Chapter Seven

- The Young And Stupid -

I was too young.

I had no business entering into a serious relationship with anyone. Saying that now leaves a bitter taste in my mouth. I had been so high and mighty about age with 3a. Nobody should be allowed to date any one person for more than a year before age thirty.

“Sorry, miss, your time is up. Move along, now.”

You just don’t have enough experience under your belt. There certainly wasn’t enough experience under my belt. Moving to Los Angeles opened my eyes considerably. Meeting people from extremely diverse backgrounds clued my mere mortal brain into the reality that there is a lot of world out there. I suffered from Midwest-it is. We flat-landers really are a bunch of know-it-alls with an inflated sense of self. It’s a weird plateau of arrogance resting atop a mountain of inferiority. We should all be actors. Or Canadian.

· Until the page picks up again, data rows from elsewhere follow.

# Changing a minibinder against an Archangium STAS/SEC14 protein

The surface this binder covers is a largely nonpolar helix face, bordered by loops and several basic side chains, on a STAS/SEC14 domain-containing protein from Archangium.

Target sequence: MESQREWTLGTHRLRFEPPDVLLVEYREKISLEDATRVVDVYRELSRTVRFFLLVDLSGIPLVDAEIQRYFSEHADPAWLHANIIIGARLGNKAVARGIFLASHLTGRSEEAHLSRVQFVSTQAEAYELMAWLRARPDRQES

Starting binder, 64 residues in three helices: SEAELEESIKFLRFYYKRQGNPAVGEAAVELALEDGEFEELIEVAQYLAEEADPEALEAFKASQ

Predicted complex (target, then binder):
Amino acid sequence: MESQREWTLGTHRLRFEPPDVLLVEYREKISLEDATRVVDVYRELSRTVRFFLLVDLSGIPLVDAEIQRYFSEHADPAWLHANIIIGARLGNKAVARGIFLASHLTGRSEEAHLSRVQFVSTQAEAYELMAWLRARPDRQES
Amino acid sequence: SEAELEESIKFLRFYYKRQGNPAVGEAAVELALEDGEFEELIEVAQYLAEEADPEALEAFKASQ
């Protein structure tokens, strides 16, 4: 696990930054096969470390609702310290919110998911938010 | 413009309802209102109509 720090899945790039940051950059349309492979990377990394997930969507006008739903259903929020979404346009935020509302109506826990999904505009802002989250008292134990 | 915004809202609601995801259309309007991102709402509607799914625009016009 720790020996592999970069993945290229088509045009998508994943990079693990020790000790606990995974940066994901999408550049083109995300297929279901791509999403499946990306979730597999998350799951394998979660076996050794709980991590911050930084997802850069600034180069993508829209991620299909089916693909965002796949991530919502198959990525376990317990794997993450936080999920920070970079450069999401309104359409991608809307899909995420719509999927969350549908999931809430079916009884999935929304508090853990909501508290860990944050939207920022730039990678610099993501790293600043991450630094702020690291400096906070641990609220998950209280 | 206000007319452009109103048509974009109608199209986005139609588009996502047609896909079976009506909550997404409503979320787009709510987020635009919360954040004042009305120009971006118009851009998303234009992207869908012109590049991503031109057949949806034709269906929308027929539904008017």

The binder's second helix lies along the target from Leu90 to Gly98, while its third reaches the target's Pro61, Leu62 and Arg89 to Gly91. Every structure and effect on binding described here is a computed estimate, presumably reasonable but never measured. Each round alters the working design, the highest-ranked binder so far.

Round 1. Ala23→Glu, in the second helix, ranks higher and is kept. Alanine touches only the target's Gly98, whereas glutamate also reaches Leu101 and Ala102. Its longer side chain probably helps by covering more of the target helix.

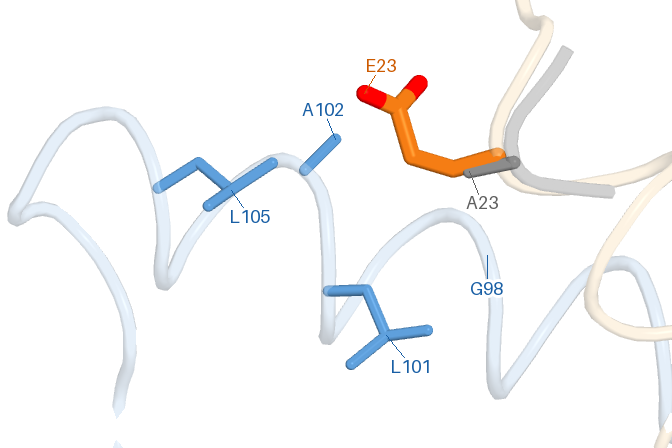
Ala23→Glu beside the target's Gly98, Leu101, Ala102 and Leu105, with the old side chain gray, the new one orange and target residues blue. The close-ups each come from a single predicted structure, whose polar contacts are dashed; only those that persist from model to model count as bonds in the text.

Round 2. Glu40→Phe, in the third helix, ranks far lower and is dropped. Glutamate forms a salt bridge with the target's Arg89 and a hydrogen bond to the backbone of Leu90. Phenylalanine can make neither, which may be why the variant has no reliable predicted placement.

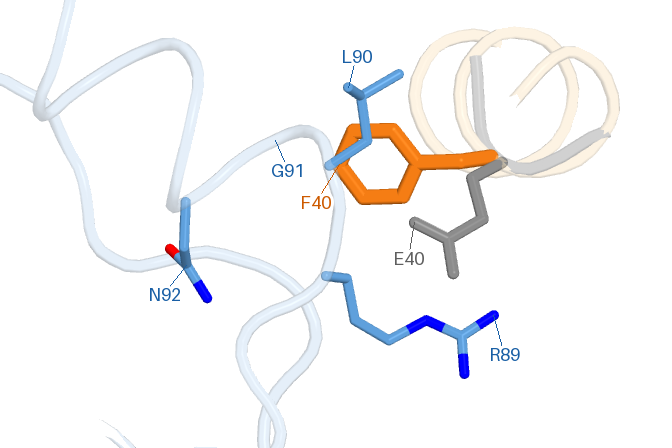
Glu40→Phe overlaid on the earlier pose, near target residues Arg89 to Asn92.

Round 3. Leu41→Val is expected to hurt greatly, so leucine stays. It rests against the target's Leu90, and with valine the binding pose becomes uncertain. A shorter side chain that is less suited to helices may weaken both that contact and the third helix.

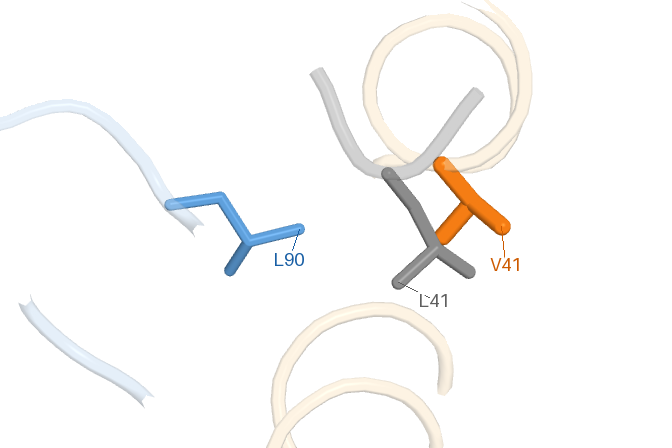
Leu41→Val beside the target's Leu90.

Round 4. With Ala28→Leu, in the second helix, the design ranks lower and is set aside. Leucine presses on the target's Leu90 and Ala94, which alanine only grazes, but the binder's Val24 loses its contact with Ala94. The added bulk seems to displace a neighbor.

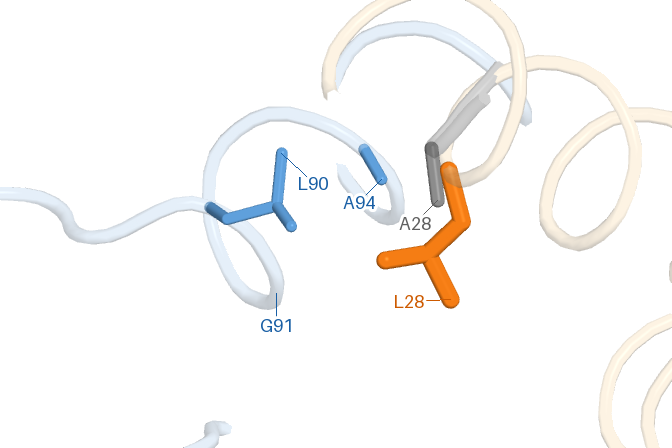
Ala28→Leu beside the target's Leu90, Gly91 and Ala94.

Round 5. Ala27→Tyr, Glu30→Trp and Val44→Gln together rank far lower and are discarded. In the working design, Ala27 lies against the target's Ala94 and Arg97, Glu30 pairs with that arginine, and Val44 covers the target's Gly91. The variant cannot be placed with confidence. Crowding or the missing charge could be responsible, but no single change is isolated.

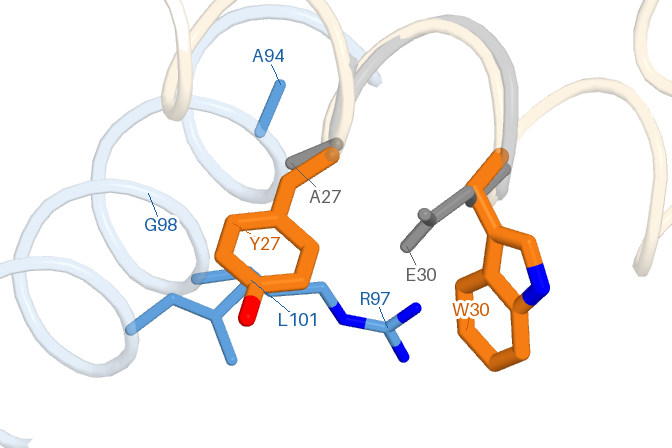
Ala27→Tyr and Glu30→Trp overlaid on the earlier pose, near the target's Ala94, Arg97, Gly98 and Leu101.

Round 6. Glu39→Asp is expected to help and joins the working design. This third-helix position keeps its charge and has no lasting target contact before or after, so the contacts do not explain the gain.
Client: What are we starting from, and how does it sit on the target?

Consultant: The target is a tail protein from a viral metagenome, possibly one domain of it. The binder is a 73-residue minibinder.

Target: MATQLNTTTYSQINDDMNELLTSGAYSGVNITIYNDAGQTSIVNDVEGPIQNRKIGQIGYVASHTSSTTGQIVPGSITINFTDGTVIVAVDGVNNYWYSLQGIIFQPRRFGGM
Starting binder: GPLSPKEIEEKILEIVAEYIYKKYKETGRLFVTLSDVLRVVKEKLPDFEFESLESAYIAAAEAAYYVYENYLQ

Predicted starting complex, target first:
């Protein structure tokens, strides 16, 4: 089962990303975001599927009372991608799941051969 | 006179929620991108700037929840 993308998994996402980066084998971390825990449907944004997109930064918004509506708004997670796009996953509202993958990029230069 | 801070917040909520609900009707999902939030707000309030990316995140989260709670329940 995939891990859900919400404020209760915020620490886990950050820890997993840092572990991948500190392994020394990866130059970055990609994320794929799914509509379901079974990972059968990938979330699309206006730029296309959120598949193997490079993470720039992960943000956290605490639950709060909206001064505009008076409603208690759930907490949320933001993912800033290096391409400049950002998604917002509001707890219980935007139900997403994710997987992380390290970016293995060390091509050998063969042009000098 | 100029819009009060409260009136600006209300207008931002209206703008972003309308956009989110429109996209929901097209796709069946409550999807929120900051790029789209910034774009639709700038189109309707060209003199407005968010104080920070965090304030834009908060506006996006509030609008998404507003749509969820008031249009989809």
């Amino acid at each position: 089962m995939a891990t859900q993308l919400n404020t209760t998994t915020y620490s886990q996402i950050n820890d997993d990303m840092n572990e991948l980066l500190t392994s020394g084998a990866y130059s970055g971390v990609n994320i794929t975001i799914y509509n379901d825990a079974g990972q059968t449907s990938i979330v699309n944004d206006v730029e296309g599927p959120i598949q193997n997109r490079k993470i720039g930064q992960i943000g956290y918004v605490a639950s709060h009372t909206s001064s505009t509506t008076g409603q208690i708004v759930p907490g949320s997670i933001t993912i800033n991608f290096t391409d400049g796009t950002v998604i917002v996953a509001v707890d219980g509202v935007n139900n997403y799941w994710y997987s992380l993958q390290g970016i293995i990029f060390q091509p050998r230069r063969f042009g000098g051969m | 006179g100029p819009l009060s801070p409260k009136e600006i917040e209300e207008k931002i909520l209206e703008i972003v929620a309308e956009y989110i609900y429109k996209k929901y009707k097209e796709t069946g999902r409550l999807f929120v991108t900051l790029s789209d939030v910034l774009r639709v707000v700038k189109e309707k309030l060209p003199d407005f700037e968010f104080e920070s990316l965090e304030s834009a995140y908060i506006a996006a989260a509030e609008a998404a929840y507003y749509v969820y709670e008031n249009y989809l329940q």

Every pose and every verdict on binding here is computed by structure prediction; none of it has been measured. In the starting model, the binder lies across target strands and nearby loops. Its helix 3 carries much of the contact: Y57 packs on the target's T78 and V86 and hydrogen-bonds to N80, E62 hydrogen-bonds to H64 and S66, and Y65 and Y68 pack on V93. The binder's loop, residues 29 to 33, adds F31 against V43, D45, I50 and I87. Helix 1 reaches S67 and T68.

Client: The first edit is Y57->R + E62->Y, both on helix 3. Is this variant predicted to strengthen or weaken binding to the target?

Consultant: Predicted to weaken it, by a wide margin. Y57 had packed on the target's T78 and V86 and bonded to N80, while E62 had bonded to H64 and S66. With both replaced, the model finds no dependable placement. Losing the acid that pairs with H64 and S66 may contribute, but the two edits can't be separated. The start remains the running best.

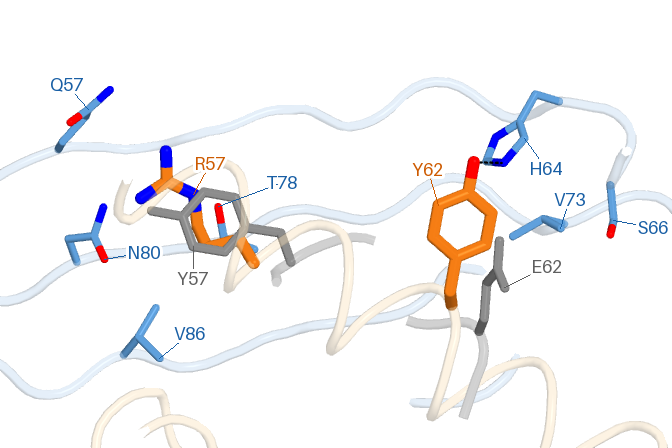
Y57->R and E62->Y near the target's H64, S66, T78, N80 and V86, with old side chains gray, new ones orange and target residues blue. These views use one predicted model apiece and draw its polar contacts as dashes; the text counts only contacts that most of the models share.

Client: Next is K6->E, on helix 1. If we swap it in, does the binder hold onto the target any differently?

Part of that was my rock star ego in action, but in general my sphere was limited in scope. It was a real mind fuck to learn and accept what a small piece of the planet I actually occupied. But with that knowledge came freedom. A switch was flipped inside me and I was able to learn. Not the rote that they pawn off as education in public schools (In fourteen hundred ninety-two, blah, blah, blah), I’m talking about absorbing and grasping ideas and concepts; really being able to put two and two together; cultivating acceptance of other people and cultures. The more you know, the more you know how little you know. The belief that one knows everything there is to know is the domain of stupid youth.

 

I had been stupid.

I don’t say that lightly. Beyond simply not knowing anything, I wasn’t smart enough to ask anyone for guidance. I let myself suffer, not always in silence, and made life miserable for others as well. One of the most irritating things about maturing is the awareness of how damn young you really were. Bad decisions I’d made were noshing on my ass. If only I was done making them.

Stupid youth was what I contributed to the deterioration of my relationship with 3b. My excuse for bad behavior used to be simply that I was a guy, as if that was a get out of jail free card.

“What went wrong?”

“Don’t look at me. I’m just a guy.”

Guys are always the last to know. Everything takes us by surprise. We don’t have the powers of concentration required to sustain a relationship on the level most women demand. I believed that. It was the easy way out of shouldering responsibility. Would it have been so hard to pay attention? That’s really all women want, right? Pay attention. And then pay more attention. And when you think you’ve reached saturation, ask.

I didn’t pay attention. I was too busy being busy. I had a career to let slip through my fingers; I had stuff to acquire. Mostly, I had a suddenly and newly open mind that was filling up with new thoughts. It was all so exciting for me that I left 3b behind. Actually, I left her alone. I was either: 1) too narcissistic to share my experiences and thoughts; 2) didn’t understand the value of sharing those experiences and thoughts; or 3) just didn’t want to share them with her. I haven’t quite figured out which.